Segment Start: Extracted data

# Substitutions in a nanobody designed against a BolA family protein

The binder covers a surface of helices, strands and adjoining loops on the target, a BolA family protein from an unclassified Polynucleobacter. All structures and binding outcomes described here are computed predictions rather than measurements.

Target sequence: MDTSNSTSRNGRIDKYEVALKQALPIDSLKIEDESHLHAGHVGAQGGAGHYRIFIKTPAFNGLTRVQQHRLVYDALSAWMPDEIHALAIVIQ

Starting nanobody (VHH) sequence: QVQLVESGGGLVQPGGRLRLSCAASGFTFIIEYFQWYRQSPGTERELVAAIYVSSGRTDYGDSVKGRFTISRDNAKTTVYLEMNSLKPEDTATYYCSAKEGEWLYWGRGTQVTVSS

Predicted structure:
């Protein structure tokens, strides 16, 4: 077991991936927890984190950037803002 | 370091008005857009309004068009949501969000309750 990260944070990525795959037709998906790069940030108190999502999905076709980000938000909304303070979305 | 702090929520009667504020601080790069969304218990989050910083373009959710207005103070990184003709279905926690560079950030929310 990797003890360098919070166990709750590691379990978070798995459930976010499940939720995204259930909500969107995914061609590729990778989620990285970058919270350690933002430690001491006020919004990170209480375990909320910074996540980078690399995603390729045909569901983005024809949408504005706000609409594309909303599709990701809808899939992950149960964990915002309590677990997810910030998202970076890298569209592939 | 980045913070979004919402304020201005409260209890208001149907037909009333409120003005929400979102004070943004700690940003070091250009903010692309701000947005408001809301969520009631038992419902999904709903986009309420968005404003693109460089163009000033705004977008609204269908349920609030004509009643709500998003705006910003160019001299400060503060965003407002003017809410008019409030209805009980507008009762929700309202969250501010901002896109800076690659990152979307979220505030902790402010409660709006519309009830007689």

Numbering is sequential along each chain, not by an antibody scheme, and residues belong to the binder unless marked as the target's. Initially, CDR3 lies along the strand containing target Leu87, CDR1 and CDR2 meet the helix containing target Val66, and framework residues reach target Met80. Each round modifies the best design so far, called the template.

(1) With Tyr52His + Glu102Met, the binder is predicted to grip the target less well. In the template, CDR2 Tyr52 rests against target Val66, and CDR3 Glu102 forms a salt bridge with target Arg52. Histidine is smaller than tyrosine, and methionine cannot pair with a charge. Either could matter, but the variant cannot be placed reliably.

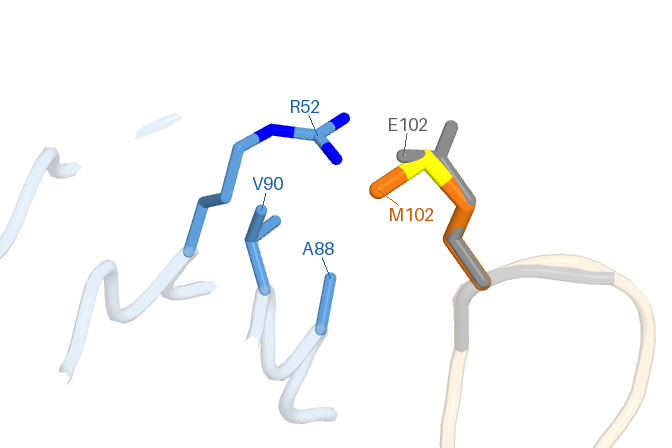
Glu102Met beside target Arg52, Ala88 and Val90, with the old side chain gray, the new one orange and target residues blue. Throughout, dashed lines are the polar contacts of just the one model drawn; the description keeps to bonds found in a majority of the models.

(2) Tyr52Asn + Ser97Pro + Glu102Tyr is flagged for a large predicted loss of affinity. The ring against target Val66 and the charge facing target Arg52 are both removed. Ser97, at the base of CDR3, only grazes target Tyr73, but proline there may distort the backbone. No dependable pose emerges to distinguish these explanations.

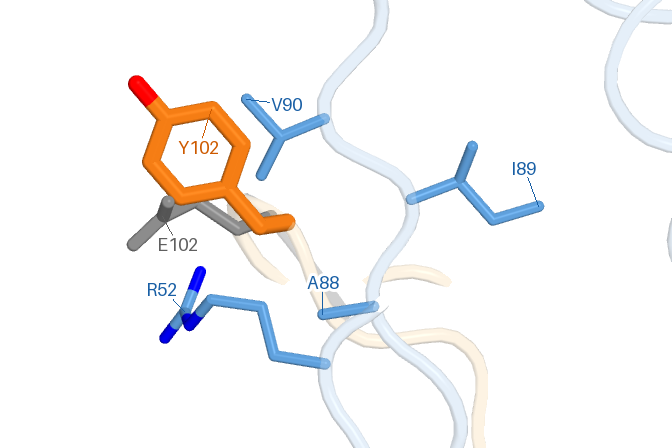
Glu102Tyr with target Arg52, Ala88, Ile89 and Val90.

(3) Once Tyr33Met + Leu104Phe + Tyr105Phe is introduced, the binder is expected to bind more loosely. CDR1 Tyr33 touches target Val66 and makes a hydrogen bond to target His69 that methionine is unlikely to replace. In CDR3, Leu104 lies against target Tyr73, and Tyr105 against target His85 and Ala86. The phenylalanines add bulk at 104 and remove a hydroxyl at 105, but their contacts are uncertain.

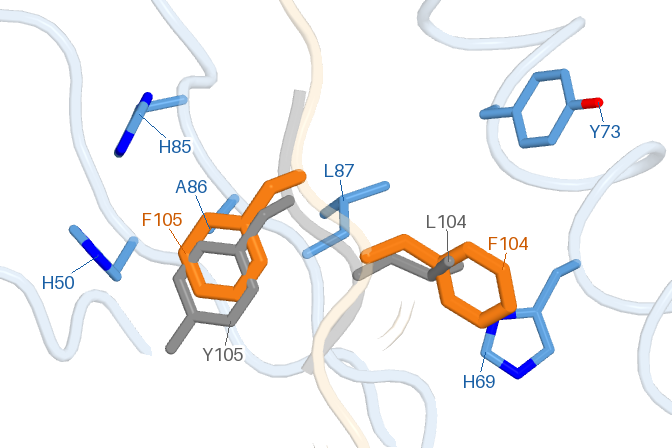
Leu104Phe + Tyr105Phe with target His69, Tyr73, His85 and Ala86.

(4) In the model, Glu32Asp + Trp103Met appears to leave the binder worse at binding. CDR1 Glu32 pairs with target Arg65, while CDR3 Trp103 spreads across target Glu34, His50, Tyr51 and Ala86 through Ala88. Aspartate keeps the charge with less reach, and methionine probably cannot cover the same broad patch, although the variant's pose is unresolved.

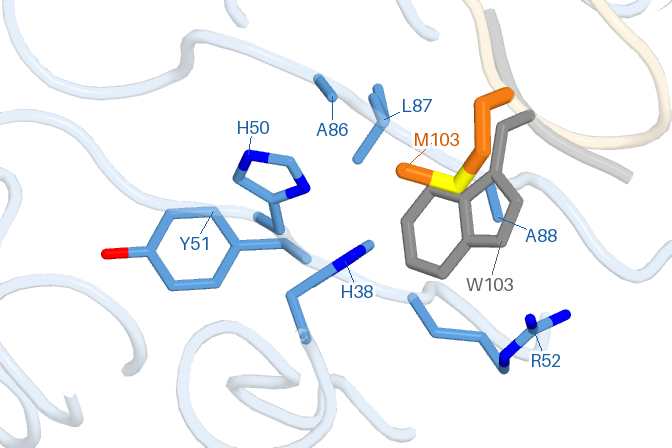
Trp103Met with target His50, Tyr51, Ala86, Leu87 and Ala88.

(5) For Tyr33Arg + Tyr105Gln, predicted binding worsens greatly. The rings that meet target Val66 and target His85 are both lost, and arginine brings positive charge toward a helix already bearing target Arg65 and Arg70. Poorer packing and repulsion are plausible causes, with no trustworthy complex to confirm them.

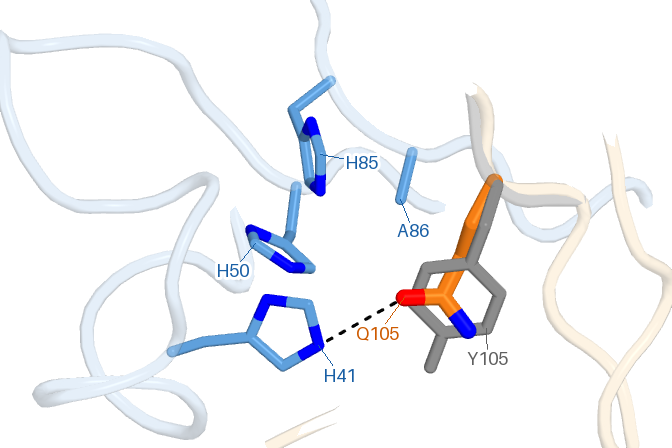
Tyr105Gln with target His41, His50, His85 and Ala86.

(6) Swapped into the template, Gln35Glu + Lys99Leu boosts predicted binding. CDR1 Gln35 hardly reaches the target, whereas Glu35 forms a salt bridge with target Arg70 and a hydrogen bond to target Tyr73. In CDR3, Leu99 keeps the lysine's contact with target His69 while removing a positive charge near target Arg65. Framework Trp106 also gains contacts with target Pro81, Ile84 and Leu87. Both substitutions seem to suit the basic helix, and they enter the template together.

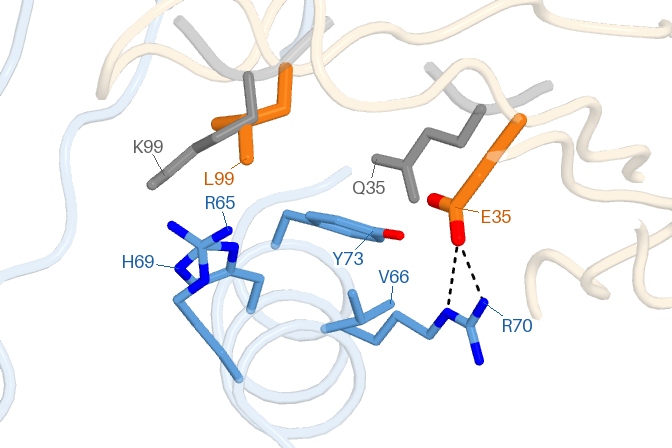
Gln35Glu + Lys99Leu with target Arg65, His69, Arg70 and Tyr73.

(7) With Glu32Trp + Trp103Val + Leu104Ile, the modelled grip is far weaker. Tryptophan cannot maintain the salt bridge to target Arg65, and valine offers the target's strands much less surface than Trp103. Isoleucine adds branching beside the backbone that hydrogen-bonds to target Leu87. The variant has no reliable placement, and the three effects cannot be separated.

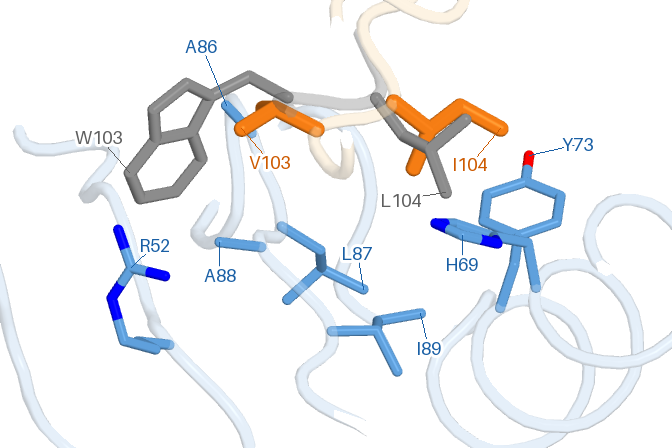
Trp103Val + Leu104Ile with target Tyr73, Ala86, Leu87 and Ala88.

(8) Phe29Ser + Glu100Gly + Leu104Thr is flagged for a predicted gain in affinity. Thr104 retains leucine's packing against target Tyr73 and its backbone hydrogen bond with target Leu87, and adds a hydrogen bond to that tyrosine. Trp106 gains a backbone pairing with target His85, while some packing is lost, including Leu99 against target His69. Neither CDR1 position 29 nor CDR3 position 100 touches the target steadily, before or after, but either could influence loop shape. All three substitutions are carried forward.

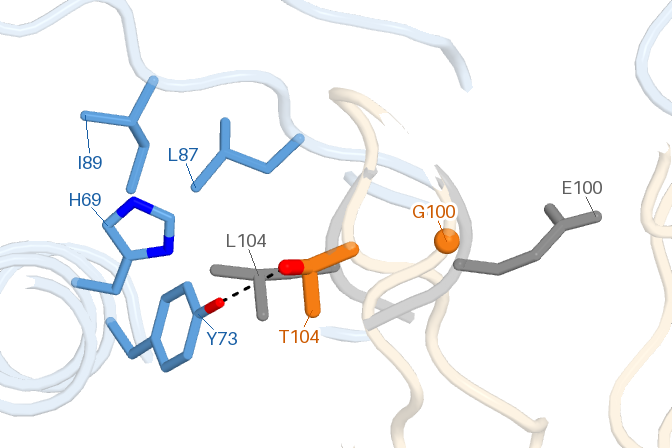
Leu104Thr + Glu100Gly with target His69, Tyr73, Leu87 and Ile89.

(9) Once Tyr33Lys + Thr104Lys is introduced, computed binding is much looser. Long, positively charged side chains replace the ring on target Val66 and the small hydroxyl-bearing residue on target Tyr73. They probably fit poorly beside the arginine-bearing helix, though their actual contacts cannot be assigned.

Segment End: Extracted data

# The problem
List every line above that contains the word "family".

# Written response
# Substitutions in a nanobody designed against a BolA family protein
The binder covers a surface of helices, strands and adjoining loops on the target, a BolA family protein from an unclassified Polynucleobacter. All structures and binding outcomes described here are computed predictions rather than measurements.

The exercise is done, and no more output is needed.